Its central figures, Anwar Congo and Herman Koto, embody the banality of evil as they repeatedly discuss the same atrocious acts over and over again. Maybe this is a comment by the directors about how something stops being shocking if we are exposed to it enough, but as a cinematic spectacle it makes for a documentary that occasionally piques the interest but is often quite tedious. Viewers will decide for themselves whether its climax is revelatory or just another stage managed set piece in a movie that seems content to exist in the moment of the spectacle it's created.

Talk to your kids about ...

  • Families can talk about the violence in The Act of Killing.
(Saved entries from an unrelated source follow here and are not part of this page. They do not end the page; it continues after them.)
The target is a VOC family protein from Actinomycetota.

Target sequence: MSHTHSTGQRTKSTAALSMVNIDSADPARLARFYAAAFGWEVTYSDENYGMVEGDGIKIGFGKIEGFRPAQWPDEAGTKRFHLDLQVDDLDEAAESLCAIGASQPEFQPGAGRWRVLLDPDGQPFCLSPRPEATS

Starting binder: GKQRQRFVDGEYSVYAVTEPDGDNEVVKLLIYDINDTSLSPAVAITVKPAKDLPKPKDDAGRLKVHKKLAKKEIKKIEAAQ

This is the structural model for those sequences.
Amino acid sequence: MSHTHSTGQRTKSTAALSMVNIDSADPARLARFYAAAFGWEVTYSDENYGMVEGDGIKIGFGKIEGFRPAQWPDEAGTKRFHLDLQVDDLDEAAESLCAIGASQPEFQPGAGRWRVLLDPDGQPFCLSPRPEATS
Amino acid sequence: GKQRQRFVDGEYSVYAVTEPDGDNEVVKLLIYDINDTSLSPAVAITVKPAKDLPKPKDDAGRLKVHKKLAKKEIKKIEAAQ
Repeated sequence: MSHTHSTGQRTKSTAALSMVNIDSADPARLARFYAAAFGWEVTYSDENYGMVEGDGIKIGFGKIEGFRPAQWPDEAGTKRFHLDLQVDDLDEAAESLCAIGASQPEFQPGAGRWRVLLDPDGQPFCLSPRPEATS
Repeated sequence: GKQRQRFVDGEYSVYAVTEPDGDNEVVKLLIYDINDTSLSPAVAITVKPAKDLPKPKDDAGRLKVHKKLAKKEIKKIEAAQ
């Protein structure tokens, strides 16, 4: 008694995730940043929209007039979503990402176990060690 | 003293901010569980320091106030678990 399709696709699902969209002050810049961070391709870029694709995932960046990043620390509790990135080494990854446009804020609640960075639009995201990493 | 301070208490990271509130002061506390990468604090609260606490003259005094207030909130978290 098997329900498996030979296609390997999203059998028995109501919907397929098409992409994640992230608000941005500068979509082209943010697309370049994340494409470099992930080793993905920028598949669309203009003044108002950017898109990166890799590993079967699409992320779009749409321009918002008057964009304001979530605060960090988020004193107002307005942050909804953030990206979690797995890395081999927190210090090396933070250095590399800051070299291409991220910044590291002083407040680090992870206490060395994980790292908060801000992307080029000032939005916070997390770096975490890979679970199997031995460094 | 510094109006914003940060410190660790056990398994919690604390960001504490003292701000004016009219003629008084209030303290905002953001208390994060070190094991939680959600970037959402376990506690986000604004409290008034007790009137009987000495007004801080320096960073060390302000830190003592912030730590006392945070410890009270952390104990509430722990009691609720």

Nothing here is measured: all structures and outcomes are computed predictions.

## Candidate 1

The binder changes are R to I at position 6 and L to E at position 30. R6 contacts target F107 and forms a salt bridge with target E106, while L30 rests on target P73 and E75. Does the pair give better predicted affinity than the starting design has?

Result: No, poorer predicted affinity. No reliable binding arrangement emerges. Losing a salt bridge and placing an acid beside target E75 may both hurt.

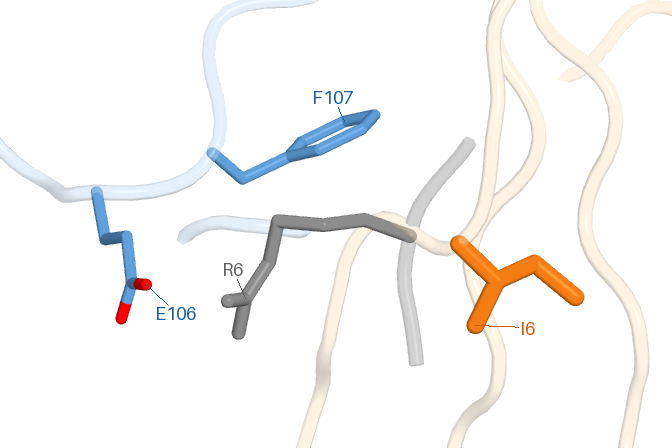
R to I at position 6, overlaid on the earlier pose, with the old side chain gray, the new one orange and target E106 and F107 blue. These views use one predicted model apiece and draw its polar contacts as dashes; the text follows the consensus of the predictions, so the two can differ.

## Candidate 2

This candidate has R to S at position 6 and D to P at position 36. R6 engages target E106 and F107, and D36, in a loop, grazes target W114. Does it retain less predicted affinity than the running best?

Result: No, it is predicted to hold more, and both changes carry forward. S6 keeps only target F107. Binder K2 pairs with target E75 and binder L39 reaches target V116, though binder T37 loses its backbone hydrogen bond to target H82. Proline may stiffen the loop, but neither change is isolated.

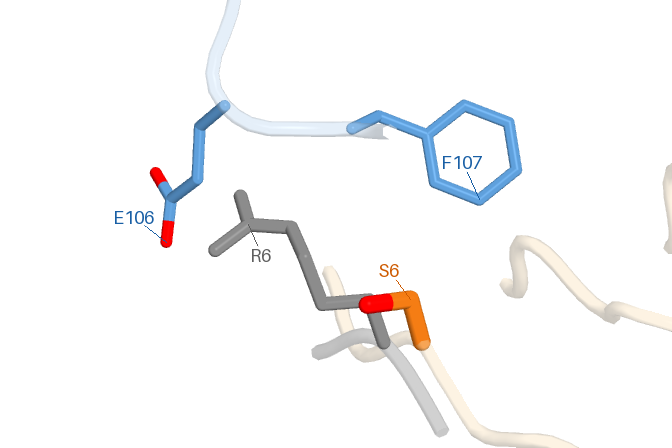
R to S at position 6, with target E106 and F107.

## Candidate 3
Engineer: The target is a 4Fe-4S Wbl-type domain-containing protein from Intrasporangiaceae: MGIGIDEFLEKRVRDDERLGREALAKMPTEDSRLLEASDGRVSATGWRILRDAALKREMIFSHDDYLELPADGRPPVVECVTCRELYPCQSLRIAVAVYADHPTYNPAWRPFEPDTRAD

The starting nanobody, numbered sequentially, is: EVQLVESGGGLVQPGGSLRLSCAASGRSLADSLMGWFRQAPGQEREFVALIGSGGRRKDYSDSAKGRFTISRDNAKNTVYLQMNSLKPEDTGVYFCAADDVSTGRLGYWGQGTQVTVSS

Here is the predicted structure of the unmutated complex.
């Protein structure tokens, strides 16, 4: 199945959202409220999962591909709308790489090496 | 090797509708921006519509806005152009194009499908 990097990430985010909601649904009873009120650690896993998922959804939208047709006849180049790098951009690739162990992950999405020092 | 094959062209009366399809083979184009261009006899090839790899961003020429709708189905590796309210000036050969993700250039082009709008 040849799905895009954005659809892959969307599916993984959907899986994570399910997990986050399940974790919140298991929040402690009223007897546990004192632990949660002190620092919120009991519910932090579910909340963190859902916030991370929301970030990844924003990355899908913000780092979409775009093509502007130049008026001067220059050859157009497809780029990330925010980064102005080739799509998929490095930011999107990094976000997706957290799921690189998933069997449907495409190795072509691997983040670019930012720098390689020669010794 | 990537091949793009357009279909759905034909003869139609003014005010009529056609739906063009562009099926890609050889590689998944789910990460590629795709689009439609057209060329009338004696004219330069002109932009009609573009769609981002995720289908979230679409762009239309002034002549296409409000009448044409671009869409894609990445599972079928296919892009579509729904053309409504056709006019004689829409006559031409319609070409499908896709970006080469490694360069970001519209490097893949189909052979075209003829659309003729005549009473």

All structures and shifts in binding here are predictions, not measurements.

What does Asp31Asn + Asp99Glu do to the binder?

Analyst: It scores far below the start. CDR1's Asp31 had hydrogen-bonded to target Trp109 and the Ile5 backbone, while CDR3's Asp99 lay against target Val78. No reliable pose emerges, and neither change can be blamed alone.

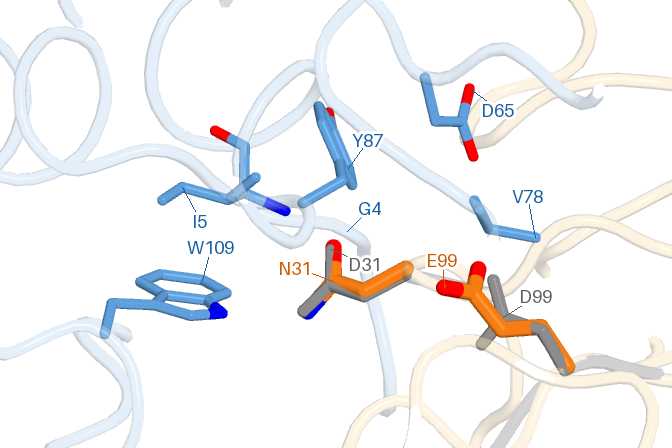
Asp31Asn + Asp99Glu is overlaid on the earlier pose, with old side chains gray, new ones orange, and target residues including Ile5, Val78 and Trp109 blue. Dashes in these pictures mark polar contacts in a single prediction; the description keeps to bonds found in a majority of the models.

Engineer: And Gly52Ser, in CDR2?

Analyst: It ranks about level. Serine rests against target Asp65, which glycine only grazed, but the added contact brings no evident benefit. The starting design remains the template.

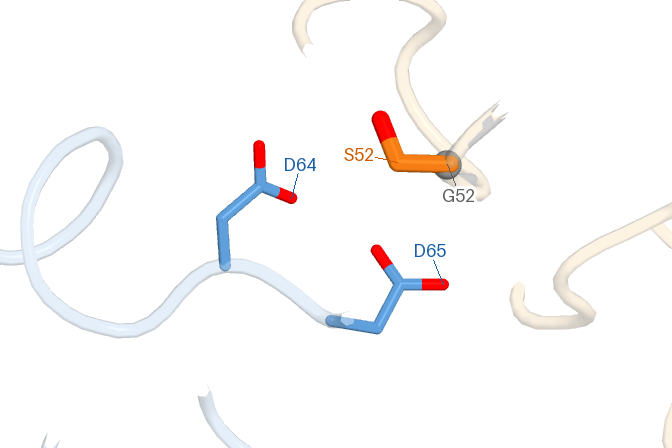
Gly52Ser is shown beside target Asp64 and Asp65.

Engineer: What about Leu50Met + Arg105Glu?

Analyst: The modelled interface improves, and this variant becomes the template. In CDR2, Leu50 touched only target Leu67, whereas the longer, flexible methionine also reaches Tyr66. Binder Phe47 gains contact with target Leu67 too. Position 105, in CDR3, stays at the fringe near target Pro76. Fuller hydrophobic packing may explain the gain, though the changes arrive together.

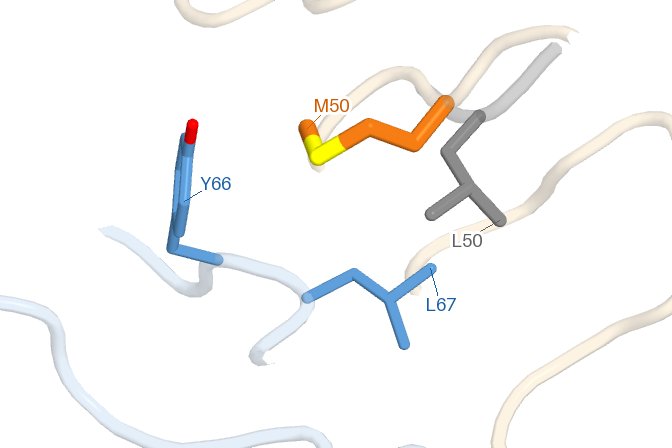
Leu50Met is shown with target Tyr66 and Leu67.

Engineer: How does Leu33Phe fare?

Did it surprise you that the interviewees had no regrets about killing so many people? How did that make you feel? Did the re-enacting of the violence feel any less brutal than if the real atrocities had been shown on screen?

  • Discuss some of the language used in the documentary. How do the interviewees talk about their victims? Do they seem remorseful?

  • What did you know about this period of history? Would you like to know more? Why do you think some historical events are better known than others?

  • Discuss what the filmmakers were trying to do by using movie genres, professional sets, props, and make-up techniques in the documentary. How did these techniques compare to other documentaries you might have seen?